What I'm looking for is perhaps a new direction. Maybe there is somthing I over looked, or a new relationship I can explore, maybe somthing analytical or somthing to help solidify arguements. If you have any questions please ask, and any ideas, suggestions or comments would be appreaciated. Thanks.

 

[matt grime]

The distibution of the primes is well known to be related to the RIemann Zeta function, and there is some indication mathematical physics (random matrix theory) might shed some light on it.

Of course you must be aware that given any number n there is sequence of n-1 consecutive composite numbers, n!+2, n!+3,... hence if you're conjecture is true about long term trends, then it would have to take this into account, which might say something about the distribution of primes either side of this range. There is of course a well known upper bound on the difference between two primes, with several improvements, how do they relate to your conjecture?

For instance, for every n greater than1 there is a prime between n and 2n, so exponential is the worst growth possible for the average gaps. This is Bertrand's Postulate; there are better results, probably by Erdos

 

[tacman]

One potential direction you could take with your research on prime number distribution is to explore the relationship between prime numbers and other mathematical concepts.
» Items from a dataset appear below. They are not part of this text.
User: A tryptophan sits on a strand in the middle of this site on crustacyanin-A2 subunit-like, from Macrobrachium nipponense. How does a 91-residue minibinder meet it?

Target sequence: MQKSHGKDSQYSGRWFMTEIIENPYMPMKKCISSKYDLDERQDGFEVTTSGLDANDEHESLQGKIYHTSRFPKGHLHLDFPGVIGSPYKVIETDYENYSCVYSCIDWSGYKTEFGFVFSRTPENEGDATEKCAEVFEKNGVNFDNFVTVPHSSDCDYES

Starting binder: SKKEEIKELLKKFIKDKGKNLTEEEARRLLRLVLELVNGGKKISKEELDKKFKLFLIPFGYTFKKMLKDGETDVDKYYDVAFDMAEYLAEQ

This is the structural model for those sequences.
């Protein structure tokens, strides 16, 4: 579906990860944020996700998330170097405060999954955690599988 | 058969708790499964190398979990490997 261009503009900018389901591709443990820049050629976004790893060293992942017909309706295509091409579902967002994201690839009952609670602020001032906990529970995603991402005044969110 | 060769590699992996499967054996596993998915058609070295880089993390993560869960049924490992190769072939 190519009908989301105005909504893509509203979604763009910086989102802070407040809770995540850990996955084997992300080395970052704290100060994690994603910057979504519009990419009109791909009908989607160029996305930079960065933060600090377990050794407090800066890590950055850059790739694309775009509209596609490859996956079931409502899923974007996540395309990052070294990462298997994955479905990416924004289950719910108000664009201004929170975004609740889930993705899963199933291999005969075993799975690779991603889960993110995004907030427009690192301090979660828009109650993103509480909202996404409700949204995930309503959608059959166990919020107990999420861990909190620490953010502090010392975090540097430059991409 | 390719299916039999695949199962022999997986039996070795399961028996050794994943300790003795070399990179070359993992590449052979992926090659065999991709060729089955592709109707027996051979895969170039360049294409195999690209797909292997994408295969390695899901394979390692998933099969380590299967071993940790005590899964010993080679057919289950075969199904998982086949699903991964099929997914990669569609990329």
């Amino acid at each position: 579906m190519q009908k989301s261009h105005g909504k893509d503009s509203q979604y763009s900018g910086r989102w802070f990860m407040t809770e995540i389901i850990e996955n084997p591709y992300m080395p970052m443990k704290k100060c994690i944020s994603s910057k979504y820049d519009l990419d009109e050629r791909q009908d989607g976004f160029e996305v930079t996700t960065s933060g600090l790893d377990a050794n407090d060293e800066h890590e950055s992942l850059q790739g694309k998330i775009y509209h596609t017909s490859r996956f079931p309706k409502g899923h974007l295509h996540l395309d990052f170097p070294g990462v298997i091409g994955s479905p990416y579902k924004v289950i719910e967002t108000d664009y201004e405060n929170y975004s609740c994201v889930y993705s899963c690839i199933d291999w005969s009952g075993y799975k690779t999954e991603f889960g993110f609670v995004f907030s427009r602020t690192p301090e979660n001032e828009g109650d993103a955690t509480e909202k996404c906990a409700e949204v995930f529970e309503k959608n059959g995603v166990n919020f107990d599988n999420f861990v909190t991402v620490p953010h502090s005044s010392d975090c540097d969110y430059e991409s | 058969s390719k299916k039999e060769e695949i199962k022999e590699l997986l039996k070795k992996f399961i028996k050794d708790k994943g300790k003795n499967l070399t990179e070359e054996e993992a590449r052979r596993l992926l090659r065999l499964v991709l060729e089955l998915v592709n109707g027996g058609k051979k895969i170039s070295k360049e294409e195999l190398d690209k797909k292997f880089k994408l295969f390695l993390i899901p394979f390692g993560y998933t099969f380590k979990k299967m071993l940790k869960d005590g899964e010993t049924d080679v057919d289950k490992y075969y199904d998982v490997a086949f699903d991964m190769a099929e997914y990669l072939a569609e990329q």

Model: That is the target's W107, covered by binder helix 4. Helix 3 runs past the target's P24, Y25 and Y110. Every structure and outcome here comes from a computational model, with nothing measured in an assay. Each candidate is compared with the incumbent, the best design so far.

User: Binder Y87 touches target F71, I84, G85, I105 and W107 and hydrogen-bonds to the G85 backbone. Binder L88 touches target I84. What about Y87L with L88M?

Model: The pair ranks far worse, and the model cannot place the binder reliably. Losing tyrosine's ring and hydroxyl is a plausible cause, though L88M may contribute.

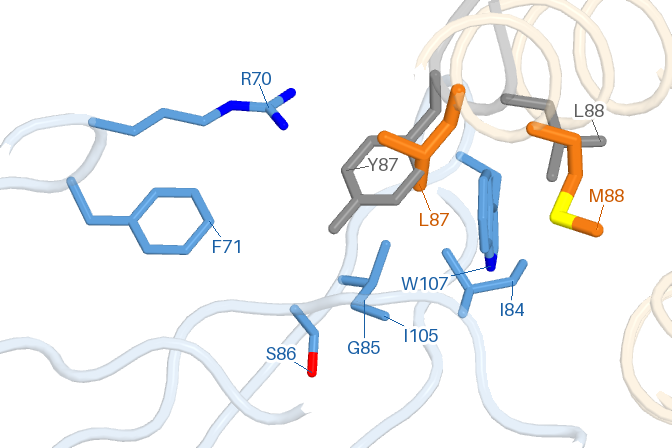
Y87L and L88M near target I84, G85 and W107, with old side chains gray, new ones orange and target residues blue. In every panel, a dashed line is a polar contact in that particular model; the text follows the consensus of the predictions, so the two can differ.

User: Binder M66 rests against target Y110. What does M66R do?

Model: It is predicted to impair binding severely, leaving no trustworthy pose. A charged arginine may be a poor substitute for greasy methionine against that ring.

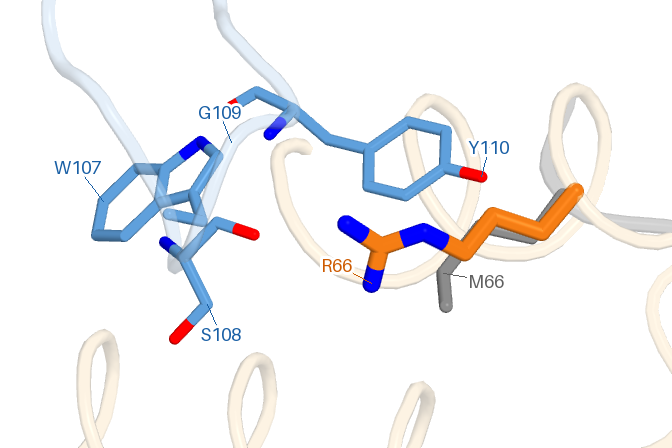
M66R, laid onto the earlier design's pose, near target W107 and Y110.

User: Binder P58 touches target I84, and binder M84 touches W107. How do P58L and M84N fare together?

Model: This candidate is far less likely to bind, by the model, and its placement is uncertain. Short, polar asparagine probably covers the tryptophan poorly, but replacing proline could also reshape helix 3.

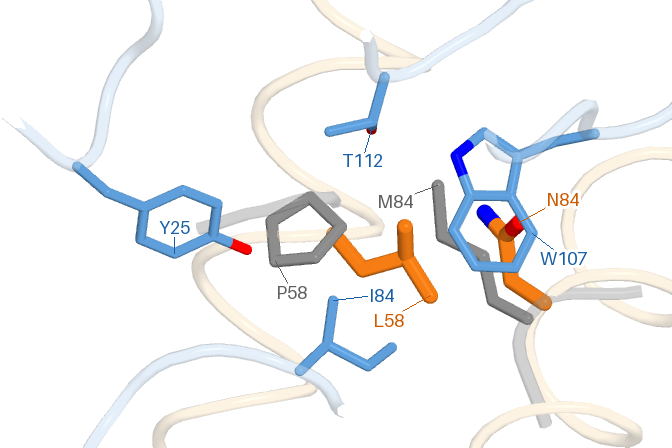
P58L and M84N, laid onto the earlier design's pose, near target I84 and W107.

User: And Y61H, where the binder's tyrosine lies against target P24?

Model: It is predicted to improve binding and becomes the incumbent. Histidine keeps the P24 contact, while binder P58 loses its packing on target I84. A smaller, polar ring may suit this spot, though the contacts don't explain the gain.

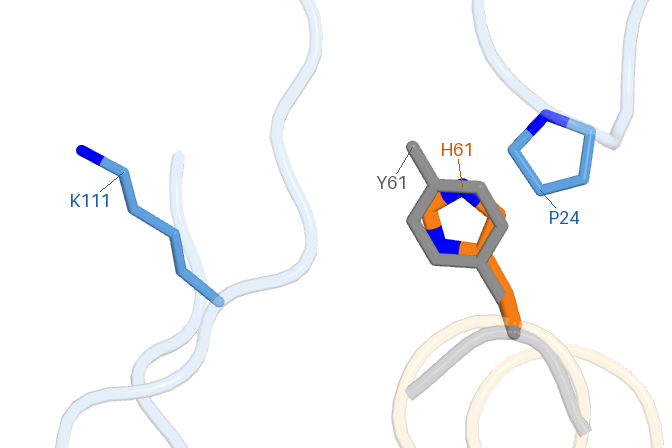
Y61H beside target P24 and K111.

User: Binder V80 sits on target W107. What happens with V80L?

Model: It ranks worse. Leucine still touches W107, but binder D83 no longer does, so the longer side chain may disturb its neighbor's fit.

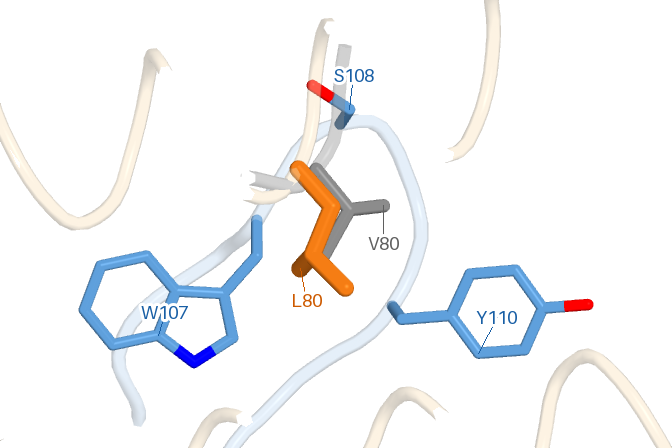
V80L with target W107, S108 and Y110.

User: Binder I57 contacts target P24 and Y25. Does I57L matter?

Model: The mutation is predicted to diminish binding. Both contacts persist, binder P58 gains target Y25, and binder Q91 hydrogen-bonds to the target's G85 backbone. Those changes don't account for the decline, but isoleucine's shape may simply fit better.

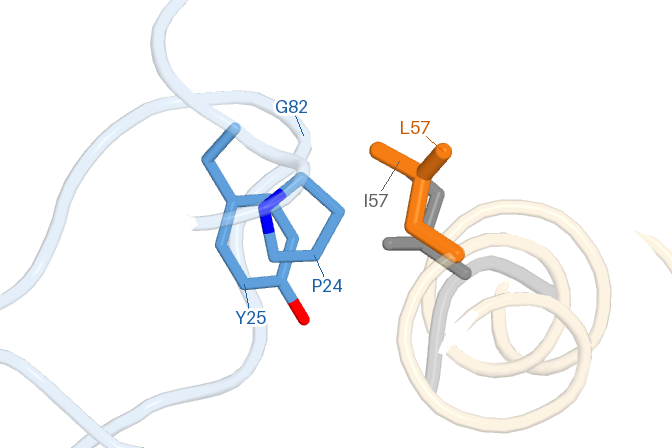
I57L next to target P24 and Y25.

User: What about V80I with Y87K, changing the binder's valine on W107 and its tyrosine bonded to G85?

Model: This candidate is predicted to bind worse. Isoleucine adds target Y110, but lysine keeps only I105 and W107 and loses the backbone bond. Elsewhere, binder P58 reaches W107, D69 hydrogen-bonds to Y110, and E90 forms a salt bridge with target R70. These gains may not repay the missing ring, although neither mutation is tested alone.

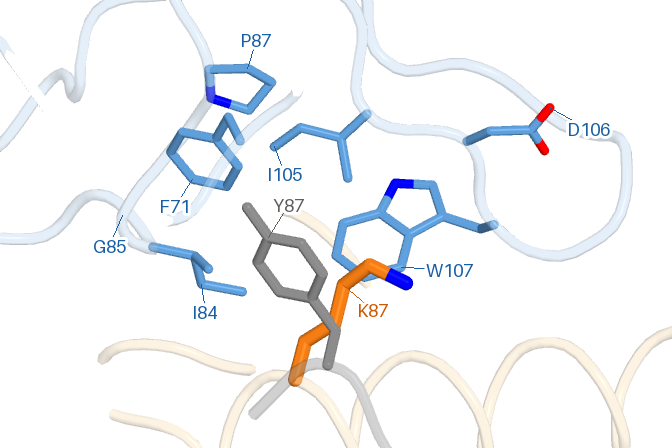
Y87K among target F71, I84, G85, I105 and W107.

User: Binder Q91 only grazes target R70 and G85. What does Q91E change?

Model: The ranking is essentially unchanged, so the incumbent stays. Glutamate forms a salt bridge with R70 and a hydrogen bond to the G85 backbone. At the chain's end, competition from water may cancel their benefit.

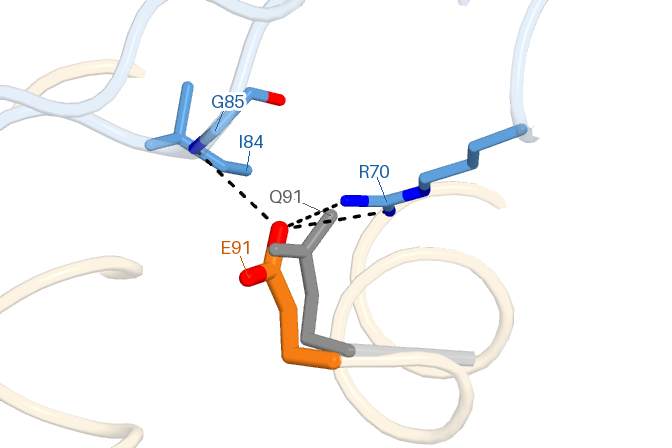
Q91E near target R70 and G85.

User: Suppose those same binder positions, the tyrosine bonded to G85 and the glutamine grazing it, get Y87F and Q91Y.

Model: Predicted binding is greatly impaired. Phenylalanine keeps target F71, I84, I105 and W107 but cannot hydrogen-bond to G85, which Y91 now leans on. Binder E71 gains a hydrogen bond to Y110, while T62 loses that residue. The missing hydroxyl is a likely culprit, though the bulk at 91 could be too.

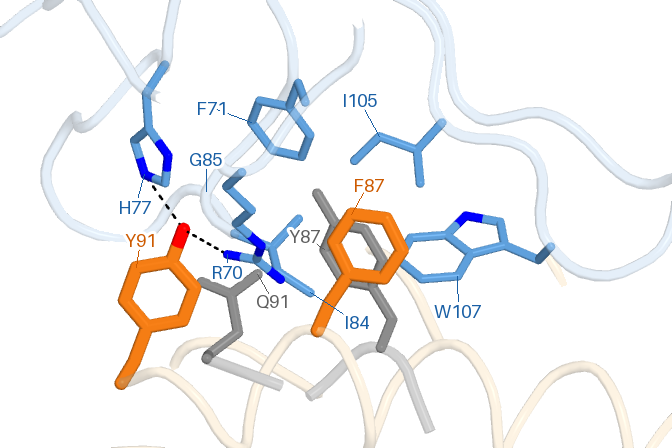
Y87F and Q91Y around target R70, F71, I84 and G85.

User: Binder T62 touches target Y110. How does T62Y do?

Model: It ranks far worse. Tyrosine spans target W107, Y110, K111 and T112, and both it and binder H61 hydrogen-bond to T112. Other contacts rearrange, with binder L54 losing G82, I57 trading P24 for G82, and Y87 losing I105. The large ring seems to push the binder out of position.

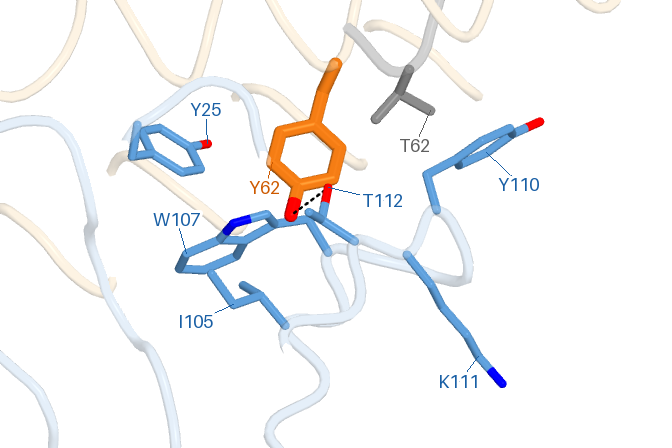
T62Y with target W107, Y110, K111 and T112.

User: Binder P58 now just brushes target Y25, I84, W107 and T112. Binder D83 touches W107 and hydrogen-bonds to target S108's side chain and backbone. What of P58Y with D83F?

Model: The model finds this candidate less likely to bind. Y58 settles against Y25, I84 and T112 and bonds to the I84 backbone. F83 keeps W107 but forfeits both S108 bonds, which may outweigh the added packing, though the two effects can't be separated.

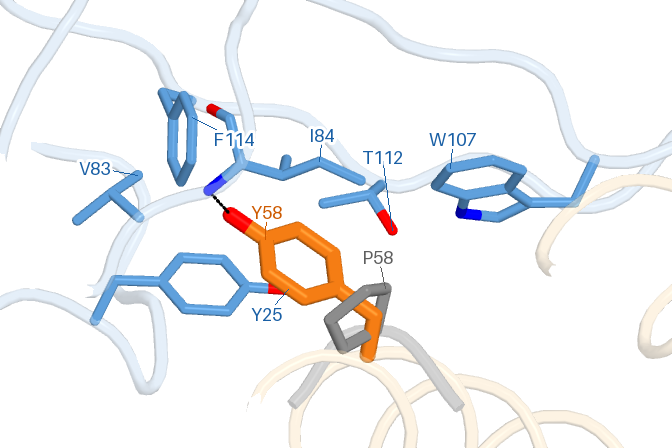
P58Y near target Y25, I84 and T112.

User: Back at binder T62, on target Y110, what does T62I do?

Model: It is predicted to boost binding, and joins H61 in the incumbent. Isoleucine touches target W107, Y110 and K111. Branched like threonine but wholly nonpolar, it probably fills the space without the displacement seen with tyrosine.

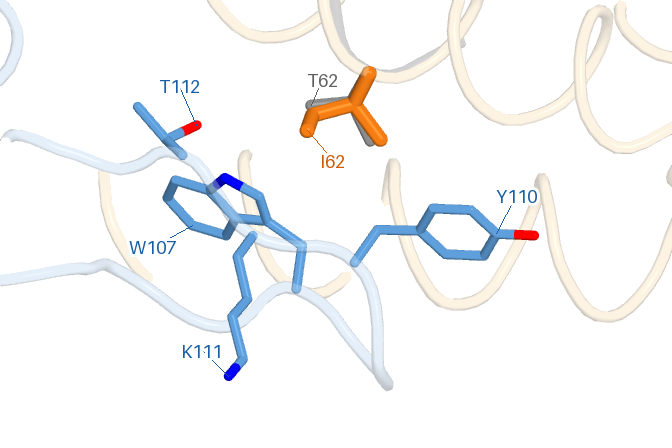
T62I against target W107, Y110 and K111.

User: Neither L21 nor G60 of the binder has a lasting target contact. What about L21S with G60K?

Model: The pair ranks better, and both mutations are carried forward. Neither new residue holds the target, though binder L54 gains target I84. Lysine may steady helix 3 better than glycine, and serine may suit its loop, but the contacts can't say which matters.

For example, you could investigate the relationship between prime numbers and the Fibonacci sequence or the Golden Ratio. You could also look at the distribution of prime numbers in different number systems, such as binary or hexadecimal. Additionally, you could analyze the distribution of prime numbers in different mathematical structures, such as graphs or matrices. These approaches may provide new insights and potentially uncover patterns or relationships that could help explain the distribution of prime numbers. It may also be worth considering consulting with other mathematicians or attending conferences to discuss your research and gather new ideas and perspectives. Overall, the key is to continue exploring different avenues and considering different perspectives in order to gain a deeper understanding of prime number distribution. Good luck with your research!